"""

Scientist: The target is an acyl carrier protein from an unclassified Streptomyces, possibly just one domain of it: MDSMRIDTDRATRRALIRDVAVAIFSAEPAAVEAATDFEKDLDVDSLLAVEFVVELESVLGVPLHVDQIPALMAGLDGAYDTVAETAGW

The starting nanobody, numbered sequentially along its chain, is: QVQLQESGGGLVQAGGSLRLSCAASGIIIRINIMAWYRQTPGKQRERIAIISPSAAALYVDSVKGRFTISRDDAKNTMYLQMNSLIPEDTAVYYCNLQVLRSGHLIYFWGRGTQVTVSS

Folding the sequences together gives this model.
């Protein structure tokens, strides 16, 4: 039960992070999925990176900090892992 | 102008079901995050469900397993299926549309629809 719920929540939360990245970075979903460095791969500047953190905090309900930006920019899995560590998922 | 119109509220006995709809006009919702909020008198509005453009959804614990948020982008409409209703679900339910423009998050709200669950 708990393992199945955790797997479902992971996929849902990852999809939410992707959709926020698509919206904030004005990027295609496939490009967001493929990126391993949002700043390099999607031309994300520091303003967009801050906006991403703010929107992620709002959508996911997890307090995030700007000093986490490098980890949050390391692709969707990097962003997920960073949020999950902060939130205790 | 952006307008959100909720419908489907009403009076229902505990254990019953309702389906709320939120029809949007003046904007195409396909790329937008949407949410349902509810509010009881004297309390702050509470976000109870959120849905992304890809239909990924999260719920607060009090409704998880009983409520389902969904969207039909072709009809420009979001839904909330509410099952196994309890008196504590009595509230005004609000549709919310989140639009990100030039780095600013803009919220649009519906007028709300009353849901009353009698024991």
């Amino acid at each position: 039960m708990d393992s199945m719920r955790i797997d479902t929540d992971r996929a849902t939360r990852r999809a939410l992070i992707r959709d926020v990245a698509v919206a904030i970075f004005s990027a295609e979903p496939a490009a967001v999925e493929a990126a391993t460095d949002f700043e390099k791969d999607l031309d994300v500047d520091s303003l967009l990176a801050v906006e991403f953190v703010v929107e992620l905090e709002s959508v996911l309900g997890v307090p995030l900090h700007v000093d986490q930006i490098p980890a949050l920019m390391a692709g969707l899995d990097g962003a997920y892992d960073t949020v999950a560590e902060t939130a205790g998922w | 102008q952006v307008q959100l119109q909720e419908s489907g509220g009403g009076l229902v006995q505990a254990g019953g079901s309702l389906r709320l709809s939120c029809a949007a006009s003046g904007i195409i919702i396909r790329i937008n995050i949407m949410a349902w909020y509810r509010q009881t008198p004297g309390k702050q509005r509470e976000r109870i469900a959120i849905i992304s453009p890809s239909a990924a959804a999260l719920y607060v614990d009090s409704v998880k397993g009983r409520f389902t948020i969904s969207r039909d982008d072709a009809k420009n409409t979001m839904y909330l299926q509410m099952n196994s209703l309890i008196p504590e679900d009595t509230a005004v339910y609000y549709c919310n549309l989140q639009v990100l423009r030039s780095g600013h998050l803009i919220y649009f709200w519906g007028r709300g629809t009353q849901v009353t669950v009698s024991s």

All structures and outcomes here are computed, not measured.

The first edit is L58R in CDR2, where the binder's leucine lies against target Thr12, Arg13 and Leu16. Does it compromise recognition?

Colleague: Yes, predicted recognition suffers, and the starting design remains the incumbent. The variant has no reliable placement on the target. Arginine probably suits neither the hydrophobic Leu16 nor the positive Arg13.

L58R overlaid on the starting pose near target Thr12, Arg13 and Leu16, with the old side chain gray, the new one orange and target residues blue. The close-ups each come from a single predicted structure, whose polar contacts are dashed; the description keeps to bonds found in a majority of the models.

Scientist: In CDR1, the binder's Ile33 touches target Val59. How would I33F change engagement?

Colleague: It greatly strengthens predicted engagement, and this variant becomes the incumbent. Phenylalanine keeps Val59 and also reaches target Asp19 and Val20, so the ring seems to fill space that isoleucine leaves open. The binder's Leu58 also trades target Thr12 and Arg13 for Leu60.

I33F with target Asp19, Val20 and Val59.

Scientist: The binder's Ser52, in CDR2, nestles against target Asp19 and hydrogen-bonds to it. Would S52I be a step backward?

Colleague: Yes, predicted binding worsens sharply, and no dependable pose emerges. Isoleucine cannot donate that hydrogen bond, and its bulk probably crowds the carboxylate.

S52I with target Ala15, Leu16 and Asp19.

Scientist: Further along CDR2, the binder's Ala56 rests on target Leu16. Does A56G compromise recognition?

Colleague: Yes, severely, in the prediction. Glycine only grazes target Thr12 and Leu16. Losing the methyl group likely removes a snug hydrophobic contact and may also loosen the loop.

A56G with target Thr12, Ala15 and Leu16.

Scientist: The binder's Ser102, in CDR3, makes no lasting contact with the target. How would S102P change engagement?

"""

* _What is being asked_
For this exercise, repeat exactly the lines of the data above from the one with "All structures and" down to the one with "Colleague: Yes, predicted recognition", both end lines included.

* _Exercise result_
All structures and outcomes here are computed, not measured.

The first edit is L58R in CDR2, where the binder's leucine lies against target Thr12, Arg13 and Leu16. Does it compromise recognition?

Colleague: Yes, predicted recognition suffers, and the starting design remains the incumbent. The variant has no reliable placement on the target. Arginine probably suits neither the hydrophobic Leu16 nor the positive Arg13.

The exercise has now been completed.